> Task requirements:
Restate the records below word for word, leaving nothing out.

[Items listed in a dataset]
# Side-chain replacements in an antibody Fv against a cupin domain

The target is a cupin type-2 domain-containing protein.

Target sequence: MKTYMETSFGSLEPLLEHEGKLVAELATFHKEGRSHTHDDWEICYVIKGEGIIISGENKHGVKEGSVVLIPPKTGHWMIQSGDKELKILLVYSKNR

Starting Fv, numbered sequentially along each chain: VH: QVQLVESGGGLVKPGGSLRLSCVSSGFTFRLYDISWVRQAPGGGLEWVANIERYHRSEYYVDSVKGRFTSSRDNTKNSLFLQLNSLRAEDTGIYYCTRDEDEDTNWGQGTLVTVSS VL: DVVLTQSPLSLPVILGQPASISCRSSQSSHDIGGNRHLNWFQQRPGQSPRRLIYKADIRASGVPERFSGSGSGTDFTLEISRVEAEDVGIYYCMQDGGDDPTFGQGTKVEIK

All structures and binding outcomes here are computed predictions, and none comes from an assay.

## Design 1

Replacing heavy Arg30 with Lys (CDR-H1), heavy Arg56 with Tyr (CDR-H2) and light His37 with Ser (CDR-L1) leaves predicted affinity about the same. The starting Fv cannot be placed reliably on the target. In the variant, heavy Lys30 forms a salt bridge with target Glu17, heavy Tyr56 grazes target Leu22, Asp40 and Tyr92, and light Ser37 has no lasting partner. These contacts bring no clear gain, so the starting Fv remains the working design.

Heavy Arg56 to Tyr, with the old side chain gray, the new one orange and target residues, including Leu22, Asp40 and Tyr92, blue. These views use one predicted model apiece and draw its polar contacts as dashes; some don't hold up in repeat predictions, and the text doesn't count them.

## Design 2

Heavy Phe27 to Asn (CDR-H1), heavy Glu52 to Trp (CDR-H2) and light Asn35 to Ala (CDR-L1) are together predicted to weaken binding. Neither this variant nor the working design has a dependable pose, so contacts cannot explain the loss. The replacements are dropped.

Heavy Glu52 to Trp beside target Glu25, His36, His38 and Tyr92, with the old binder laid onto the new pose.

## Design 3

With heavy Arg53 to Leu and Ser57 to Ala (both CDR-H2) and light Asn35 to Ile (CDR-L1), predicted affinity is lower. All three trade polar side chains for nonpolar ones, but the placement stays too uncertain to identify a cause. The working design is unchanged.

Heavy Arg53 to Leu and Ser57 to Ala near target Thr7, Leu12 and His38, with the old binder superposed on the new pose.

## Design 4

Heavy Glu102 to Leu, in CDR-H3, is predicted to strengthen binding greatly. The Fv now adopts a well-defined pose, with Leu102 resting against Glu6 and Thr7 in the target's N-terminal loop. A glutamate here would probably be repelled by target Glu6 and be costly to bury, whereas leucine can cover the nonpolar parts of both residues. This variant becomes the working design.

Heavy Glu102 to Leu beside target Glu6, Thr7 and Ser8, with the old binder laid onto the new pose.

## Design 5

> Response area:
# Side-chain replacements in an antibody Fv against a cupin domain

The target is a cupin type-2 domain-containing protein.

Target sequence: MKTYMETSFGSLEPLLEHEGKLVAELATFHKEGRSHTHDDWEICYVIKGEGIIISGENKHGVKEGSVVLIPPKTGHWMIQSGDKELKILLVYSKNR

Starting Fv, numbered sequentially along each chain: VH: QVQLVESGGGLVKPGGSLRLSCVSSGFTFRLYDISWVRQAPGGGLEWVANIERYHRSEYYVDSVKGRFTSSRDNTKNSLFLQLNSLRAEDTGIYYCTRDEDEDTNWGQGTLVTVSS VL: DVVLTQSPLSLPVILGQPASISCRSSQSSHDIGGNRHLNWFQQRPGQSPRRLIYKADIRASGVPERFSGSGSGTDFTLEISRVEAEDVGIYYCMQDGGDDPTFGQGTKVEIK

All structures and binding outcomes here are computed predictions, and none comes from an assay.

## Design 1

Replacing heavy Arg30 with Lys (CDR-H1), heavy Arg56 with Tyr (CDR-H2) and light His37 with Ser (CDR-L1) leaves predicted affinity about the same. The starting Fv cannot be placed reliably on the target. In the variant, heavy Lys30 forms a salt bridge with target Glu17, heavy Tyr56 grazes target Leu22, Asp40 and Tyr92, and light Ser37 has no lasting partner. These contacts bring no clear gain, so the starting Fv remains the working design.

Heavy Arg56 to Tyr, with the old side chain gray, the new one orange and target residues, including Leu22, Asp40 and Tyr92, blue. These views use one predicted model apiece and draw its polar contacts as dashes; some don't hold up in repeat predictions, and the text doesn't count them.

## Design 2

Heavy Phe27 to Asn (CDR-H1), heavy Glu52 to Trp (CDR-H2) and light Asn35 to Ala (CDR-L1) are together predicted to weaken binding. Neither this variant nor the working design has a dependable pose, so contacts cannot explain the loss. The replacements are dropped.

Heavy Glu52 to Trp beside target Glu25, His36, His38 and Tyr92, with the old binder laid onto the new pose.

## Design 3

With heavy Arg53 to Leu and Ser57 to Ala (both CDR-H2) and light Asn35 to Ile (CDR-L1), predicted affinity is lower. All three trade polar side chains for nonpolar ones, but the placement stays too uncertain to identify a cause. The working design is unchanged.

Heavy Arg53 to Leu and Ser57 to Ala near target Thr7, Leu12 and His38, with the old binder superposed on the new pose.

## Design 4

Heavy Glu102 to Leu, in CDR-H3, is predicted to strengthen binding greatly. The Fv now adopts a well-defined pose, with Leu102 resting against Glu6 and Thr7 in the target's N-terminal loop. A glutamate here would probably be repelled by target Glu6 and be costly to bury, whereas leucine can cover the nonpolar parts of both residues. This variant becomes the working design.

Heavy Glu102 to Leu beside target Glu6, Thr7 and Ser8, with the old binder laid onto the new pose.

## Design 5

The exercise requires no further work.